■ **Task prompt**:
Every record below needs to be retyped exactly as it appears.

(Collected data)

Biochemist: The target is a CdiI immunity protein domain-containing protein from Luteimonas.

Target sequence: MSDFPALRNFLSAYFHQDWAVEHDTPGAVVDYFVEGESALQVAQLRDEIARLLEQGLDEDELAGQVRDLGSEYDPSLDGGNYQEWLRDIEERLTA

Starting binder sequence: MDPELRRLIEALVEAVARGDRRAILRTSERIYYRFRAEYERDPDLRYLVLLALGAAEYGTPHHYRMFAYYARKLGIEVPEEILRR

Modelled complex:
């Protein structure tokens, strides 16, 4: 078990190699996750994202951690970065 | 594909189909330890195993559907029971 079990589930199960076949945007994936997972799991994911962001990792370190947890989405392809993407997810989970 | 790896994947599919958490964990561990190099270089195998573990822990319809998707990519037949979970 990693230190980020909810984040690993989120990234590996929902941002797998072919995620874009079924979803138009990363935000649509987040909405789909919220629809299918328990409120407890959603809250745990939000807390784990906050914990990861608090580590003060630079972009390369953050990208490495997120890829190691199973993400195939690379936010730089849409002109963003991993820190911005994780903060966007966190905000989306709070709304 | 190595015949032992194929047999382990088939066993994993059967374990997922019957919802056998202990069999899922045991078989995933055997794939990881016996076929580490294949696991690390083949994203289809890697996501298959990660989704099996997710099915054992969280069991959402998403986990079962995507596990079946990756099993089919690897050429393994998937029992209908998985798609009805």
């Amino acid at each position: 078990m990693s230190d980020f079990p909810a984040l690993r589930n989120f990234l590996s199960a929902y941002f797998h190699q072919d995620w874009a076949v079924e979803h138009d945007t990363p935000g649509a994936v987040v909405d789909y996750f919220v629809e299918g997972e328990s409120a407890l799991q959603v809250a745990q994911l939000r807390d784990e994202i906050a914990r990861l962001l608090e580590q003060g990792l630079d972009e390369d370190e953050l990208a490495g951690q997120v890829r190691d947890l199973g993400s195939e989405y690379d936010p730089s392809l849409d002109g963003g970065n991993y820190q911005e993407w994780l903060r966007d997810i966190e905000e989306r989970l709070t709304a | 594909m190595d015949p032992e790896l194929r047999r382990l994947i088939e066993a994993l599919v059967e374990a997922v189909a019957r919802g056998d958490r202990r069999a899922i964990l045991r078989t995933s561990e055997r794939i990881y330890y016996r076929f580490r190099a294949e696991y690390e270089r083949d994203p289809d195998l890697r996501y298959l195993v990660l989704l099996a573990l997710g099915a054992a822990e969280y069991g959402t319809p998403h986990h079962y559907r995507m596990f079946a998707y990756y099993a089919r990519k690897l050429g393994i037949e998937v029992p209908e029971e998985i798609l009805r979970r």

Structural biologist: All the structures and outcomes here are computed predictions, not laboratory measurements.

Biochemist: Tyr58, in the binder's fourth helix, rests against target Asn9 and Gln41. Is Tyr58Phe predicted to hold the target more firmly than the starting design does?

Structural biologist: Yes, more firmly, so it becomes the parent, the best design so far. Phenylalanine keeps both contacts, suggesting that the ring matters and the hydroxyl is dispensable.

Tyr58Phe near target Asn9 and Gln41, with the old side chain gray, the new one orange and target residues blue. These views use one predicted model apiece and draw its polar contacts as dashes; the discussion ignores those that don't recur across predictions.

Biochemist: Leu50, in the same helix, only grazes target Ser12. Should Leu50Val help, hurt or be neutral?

■ **Answer to the exercise**:
Biochemist: The target is a CdiI immunity protein domain-containing protein from Luteimonas.

Target sequence: MSDFPALRNFLSAYFHQDWAVEHDTPGAVVDYFVEGESALQVAQLRDEIARLLEQGLDEDELAGQVRDLGSEYDPSLDGGNYQEWLRDIEERLTA

Starting binder sequence: MDPELRRLIEALVEAVARGDRRAILRTSERIYYRFRAEYERDPDLRYLVLLALGAAEYGTPHHYRMFAYYARKLGIEVPEEILRR

Modelled complex:
């Protein structure tokens, strides 16, 4: 078990190699996750994202951690970065 | 594909189909330890195993559907029971 079990589930199960076949945007994936997972799991994911962001990792370190947890989405392809993407997810989970 | 790896994947599919958490964990561990190099270089195998573990822990319809998707990519037949979970 990693230190980020909810984040690993989120990234590996929902941002797998072919995620874009079924979803138009990363935000649509987040909405789909919220629809299918328990409120407890959603809250745990939000807390784990906050914990990861608090580590003060630079972009390369953050990208490495997120890829190691199973993400195939690379936010730089849409002109963003991993820190911005994780903060966007966190905000989306709070709304 | 190595015949032992194929047999382990088939066993994993059967374990997922019957919802056998202990069999899922045991078989995933055997794939990881016996076929580490294949696991690390083949994203289809890697996501298959990660989704099996997710099915054992969280069991959402998403986990079962995507596990079946990756099993089919690897050429393994998937029992209908998985798609009805």
């Amino acid at each position: 078990m990693s230190d980020f079990p909810a984040l690993r589930n989120f990234l590996s199960a929902y941002f797998h190699q072919d995620w874009a076949v079924e979803h138009d945007t990363p935000g649509a994936v987040v909405d789909y996750f919220v629809e299918g997972e328990s409120a407890l799991q959603v809250a745990q994911l939000r807390d784990e994202i906050a914990r990861l962001l608090e580590q003060g990792l630079d972009e390369d370190e953050l990208a490495g951690q997120v890829r190691d947890l199973g993400s195939e989405y690379d936010p730089s392809l849409d002109g963003g970065n991993y820190q911005e993407w994780l903060r966007d997810i966190e905000e989306r989970l709070t709304a | 594909m190595d015949p032992e790896l194929r047999r382990l994947i088939e066993a994993l599919v059967e374990a997922v189909a019957r919802g056998d958490r202990r069999a899922i964990l045991r078989t995933s561990e055997r794939i990881y330890y016996r076929f580490r190099a294949e696991y690390e270089r083949d994203p289809d195998l890697r996501y298959l195993v990660l989704l099996a573990l997710g099915a054992a822990e969280y069991g959402t319809p998403h986990h079962y559907r995507m596990f079946a998707y990756y099993a089919r990519k690897l050429g393994i037949e998937v029992p209908e029971e998985i798609l009805r979970r």

Structural biologist: All the structures and outcomes here are computed predictions, not laboratory measurements.

Biochemist: Tyr58, in the binder's fourth helix, rests against target Asn9 and Gln41. Is Tyr58Phe predicted to hold the target more firmly than the starting design does?

Structural biologist: Yes, more firmly, so it becomes the parent, the best design so far. Phenylalanine keeps both contacts, suggesting that the ring matters and the hydroxyl is dispensable.

Tyr58Phe near target Asn9 and Gln41, with the old side chain gray, the new one orange and target residues blue. These views use one predicted model apiece and draw its polar contacts as dashes; the discussion ignores those that don't recur across predictions.

Biochemist: Leu50, in the same helix, only grazes target Ser12. Should Leu50Val help, hurt or be neutral?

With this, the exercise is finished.